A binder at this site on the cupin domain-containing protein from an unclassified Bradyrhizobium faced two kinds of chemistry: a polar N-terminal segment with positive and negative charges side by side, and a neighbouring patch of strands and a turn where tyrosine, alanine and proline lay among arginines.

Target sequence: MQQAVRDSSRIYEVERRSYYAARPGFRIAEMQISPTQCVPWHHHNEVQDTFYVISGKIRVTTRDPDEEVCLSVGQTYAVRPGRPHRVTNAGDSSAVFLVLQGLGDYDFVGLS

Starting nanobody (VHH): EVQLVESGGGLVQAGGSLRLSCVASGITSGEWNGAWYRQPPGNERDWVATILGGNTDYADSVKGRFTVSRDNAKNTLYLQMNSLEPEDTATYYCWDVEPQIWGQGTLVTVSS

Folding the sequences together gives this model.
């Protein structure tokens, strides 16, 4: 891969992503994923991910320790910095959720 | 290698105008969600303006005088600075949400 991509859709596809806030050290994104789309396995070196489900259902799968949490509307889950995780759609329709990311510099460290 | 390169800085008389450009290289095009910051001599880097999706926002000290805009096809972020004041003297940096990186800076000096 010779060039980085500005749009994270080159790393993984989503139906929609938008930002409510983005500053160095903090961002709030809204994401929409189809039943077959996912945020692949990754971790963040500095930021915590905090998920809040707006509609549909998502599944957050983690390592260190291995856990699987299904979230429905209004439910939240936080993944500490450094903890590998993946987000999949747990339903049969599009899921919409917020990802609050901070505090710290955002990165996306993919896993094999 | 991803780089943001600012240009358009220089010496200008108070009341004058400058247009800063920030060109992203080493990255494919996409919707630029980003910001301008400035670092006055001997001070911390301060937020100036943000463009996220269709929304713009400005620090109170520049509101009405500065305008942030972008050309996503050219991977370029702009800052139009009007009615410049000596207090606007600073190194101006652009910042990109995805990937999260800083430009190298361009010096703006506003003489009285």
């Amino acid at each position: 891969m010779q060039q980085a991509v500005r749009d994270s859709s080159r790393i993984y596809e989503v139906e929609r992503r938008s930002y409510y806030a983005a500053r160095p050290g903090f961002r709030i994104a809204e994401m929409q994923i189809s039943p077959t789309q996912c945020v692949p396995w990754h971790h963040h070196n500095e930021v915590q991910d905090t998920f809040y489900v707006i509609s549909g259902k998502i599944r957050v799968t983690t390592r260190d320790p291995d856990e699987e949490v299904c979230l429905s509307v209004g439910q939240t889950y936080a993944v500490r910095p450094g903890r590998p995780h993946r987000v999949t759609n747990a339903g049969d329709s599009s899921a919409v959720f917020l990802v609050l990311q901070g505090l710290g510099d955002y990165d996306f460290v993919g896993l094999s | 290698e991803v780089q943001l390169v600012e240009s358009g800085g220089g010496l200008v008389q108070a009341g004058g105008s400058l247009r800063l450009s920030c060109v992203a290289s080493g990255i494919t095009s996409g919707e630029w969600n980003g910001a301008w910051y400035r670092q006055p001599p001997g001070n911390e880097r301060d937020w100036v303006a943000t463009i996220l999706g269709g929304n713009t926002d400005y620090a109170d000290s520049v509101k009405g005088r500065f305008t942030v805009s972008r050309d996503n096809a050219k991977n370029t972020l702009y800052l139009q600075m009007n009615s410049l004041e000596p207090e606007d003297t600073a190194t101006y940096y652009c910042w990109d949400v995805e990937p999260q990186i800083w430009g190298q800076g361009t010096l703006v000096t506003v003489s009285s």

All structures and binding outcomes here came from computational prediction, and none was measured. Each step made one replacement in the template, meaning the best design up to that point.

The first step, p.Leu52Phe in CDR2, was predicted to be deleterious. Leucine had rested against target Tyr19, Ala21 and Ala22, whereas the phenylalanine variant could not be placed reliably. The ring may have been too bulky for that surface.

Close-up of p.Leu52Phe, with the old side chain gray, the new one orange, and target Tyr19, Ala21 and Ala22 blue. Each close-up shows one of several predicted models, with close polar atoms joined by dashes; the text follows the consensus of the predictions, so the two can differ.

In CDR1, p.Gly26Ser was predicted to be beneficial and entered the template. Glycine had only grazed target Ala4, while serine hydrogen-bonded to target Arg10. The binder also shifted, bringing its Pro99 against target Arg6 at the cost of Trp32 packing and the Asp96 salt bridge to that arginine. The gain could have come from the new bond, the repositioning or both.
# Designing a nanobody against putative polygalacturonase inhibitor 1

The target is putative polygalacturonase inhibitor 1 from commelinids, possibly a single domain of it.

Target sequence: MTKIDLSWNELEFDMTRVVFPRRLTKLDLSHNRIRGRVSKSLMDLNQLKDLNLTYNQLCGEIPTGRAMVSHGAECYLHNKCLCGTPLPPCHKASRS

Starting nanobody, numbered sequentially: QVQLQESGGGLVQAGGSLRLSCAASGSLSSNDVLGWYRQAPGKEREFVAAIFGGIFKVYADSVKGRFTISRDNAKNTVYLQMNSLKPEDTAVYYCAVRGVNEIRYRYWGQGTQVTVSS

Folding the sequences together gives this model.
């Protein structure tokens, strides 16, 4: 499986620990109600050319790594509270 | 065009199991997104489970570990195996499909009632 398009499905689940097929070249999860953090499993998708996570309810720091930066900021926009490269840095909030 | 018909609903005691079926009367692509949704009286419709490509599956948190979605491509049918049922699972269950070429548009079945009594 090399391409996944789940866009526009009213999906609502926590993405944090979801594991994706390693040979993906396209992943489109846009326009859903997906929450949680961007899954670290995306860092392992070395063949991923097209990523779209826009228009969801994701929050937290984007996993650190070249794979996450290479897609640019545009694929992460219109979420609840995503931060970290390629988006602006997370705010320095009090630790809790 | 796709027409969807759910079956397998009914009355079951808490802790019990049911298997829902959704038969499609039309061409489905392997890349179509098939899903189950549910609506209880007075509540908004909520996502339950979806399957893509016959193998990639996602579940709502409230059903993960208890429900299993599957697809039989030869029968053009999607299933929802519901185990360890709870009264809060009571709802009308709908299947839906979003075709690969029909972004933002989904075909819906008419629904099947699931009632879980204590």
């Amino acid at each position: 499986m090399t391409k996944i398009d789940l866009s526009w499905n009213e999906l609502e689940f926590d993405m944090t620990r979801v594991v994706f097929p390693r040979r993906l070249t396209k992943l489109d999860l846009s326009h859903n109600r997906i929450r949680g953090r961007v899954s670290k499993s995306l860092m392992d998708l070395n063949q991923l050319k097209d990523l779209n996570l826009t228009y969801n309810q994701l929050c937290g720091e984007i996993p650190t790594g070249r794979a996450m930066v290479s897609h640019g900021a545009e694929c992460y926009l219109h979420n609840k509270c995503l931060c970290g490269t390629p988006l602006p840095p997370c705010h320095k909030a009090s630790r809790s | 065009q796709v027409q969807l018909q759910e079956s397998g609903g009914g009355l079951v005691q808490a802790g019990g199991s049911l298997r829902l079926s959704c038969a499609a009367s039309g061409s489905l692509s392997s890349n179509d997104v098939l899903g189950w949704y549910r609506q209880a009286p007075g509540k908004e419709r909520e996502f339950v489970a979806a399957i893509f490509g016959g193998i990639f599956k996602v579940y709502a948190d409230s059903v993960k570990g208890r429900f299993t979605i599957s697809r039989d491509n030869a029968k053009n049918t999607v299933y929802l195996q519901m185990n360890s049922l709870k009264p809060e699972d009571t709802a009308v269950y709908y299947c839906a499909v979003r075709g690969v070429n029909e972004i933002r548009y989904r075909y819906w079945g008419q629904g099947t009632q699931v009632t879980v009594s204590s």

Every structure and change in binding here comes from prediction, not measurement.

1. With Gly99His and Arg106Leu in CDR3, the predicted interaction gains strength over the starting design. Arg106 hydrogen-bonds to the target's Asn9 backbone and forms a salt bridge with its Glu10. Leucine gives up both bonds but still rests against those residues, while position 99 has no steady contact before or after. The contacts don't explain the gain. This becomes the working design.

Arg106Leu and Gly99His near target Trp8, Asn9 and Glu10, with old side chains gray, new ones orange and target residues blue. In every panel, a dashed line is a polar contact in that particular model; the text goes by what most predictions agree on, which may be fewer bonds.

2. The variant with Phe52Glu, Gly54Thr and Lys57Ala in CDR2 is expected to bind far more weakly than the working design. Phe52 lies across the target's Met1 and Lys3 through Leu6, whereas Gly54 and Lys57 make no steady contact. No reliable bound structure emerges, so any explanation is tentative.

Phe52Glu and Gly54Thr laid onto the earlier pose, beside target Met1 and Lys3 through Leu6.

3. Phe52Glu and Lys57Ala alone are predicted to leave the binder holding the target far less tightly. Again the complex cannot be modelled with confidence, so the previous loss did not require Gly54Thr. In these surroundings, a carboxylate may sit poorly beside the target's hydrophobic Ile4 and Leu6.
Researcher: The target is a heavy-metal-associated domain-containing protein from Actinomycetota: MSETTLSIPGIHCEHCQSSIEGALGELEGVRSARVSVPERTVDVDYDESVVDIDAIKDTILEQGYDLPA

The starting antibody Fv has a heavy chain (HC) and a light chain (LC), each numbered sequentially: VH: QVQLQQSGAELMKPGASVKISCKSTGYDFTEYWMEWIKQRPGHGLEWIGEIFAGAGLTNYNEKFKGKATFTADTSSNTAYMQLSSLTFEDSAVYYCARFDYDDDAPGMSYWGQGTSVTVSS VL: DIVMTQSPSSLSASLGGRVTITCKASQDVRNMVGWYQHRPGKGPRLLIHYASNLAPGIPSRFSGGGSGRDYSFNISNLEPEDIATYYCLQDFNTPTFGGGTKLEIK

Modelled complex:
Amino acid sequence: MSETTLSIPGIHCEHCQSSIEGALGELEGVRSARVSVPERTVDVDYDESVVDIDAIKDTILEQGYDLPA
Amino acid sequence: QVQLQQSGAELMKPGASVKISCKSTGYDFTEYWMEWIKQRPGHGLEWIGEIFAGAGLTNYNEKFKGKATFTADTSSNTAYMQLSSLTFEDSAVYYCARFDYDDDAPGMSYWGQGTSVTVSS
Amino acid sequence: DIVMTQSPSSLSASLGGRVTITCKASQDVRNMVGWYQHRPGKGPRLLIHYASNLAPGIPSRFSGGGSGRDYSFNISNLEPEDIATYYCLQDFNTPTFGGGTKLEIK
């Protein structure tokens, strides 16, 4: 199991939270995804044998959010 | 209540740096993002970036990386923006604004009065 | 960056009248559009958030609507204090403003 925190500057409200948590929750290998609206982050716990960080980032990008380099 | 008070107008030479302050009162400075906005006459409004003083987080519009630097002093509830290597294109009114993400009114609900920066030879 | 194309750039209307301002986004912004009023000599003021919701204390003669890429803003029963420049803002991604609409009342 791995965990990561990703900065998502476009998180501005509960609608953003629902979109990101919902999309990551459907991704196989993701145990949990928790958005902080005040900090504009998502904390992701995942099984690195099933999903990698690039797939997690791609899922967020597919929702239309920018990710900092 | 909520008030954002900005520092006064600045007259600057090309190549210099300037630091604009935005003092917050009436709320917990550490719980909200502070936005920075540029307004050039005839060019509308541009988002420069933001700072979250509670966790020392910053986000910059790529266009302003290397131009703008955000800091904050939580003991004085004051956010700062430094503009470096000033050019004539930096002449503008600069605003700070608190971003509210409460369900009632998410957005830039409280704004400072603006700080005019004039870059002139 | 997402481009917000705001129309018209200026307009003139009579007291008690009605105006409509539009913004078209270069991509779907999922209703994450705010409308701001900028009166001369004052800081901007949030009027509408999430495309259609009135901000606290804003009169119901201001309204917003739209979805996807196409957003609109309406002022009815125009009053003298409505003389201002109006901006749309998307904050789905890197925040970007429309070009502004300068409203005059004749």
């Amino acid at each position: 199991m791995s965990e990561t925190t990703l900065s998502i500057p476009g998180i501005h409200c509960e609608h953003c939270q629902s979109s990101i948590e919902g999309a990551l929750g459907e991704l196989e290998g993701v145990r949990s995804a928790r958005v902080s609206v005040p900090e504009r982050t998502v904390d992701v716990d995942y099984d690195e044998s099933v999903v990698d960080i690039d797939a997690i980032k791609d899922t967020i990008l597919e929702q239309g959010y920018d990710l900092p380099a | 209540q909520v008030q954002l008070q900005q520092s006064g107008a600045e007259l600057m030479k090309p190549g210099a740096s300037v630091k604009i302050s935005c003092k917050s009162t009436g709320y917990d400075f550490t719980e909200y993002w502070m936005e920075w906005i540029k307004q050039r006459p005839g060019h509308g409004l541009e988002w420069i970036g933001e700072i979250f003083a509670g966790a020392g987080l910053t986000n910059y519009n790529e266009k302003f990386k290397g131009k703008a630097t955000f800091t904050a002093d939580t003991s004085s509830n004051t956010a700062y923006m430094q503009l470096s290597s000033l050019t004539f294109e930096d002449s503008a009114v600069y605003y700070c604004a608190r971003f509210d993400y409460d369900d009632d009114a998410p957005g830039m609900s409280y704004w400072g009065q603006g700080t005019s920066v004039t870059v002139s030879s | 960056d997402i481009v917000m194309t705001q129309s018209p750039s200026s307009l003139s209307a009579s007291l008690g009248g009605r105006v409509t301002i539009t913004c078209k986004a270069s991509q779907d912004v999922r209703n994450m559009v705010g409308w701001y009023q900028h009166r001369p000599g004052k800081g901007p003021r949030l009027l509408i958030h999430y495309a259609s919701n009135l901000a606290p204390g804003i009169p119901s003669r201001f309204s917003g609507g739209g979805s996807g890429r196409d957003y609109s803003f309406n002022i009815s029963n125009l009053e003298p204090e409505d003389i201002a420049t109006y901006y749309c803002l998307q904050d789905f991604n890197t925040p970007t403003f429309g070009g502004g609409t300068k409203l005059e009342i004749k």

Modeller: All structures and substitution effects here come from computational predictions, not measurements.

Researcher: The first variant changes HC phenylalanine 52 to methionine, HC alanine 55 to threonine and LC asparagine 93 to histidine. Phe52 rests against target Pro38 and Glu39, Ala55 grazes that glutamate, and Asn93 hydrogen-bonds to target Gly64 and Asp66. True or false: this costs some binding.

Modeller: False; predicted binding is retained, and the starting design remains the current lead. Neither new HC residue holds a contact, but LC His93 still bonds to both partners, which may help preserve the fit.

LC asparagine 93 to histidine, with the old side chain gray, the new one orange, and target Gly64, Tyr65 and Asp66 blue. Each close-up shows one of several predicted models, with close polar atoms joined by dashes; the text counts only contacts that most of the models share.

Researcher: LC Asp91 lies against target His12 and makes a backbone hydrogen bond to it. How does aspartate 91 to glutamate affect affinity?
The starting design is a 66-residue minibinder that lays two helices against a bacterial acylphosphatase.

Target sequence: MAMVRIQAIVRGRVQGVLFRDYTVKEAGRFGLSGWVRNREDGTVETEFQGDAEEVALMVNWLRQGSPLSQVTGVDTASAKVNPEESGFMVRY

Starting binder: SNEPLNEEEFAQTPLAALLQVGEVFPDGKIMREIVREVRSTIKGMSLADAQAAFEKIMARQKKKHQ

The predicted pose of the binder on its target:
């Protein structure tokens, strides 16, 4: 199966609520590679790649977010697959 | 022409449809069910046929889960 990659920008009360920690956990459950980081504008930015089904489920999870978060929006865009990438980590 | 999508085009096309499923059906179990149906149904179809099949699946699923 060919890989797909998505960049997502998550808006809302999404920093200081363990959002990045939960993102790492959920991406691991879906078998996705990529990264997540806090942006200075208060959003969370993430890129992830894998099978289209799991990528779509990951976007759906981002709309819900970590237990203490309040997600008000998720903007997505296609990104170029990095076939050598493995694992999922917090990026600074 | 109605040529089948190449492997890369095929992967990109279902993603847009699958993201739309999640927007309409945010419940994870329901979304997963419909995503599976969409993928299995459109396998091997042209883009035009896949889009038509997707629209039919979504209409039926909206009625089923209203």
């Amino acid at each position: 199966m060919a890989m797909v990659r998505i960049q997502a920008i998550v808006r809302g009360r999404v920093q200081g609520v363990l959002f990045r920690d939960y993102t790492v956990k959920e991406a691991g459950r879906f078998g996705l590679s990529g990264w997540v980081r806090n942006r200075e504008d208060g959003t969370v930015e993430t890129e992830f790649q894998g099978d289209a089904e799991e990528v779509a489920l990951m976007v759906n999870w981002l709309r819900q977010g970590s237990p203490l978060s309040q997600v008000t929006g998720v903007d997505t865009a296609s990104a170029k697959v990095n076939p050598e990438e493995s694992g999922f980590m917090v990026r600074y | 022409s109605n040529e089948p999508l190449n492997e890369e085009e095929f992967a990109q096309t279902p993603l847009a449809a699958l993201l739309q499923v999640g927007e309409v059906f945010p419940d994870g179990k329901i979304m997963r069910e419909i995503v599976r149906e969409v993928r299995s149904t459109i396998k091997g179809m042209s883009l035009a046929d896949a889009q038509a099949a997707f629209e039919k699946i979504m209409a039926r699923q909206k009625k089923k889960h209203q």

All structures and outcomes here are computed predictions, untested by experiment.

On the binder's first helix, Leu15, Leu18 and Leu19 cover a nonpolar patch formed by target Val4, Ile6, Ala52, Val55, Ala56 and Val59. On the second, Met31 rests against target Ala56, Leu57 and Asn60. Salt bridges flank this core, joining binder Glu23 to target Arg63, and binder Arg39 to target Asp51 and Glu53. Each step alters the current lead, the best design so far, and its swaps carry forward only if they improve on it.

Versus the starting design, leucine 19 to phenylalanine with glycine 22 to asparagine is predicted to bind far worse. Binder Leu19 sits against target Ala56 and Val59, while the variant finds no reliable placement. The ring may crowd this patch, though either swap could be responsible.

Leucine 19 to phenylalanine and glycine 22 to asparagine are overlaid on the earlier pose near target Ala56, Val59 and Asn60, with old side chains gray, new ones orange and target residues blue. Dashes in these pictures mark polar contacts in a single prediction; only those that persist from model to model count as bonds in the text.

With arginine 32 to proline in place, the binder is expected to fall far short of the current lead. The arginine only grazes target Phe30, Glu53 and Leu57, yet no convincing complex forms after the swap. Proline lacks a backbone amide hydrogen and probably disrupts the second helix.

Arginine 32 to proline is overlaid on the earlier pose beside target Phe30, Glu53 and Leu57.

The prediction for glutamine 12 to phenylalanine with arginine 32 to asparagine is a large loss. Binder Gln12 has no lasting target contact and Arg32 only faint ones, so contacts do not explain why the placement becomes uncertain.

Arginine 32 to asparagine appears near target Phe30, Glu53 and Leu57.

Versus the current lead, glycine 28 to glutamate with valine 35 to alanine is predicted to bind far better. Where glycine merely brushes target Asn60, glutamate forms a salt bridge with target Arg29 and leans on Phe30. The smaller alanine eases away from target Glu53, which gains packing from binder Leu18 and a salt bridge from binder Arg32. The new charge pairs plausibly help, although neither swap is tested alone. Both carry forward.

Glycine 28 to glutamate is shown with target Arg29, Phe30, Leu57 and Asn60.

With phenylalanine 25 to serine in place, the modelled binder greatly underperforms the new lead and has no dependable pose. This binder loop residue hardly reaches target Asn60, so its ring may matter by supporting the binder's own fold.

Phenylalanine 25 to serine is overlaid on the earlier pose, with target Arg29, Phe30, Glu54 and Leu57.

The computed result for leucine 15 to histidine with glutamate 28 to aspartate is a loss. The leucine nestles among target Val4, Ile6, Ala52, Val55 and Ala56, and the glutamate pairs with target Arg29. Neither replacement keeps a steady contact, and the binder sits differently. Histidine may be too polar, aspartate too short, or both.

····················

• _Task description_:
Please give back, exactly as it stands above, the stretch from the line with "With arginine 32 to proline" through the line with "Arginine 32 to proline is", and no line outside it.

• _Expected output_:
With arginine 32 to proline in place, the binder is expected to fall far short of the current lead. The arginine only grazes target Phe30, Glu53 and Leu57, yet no convincing complex forms after the swap. Proline lacks a backbone amide hydrogen and probably disrupts the second helix.

Arginine 32 to proline is overlaid on the earlier pose beside target Phe30, Glu53 and Leu57.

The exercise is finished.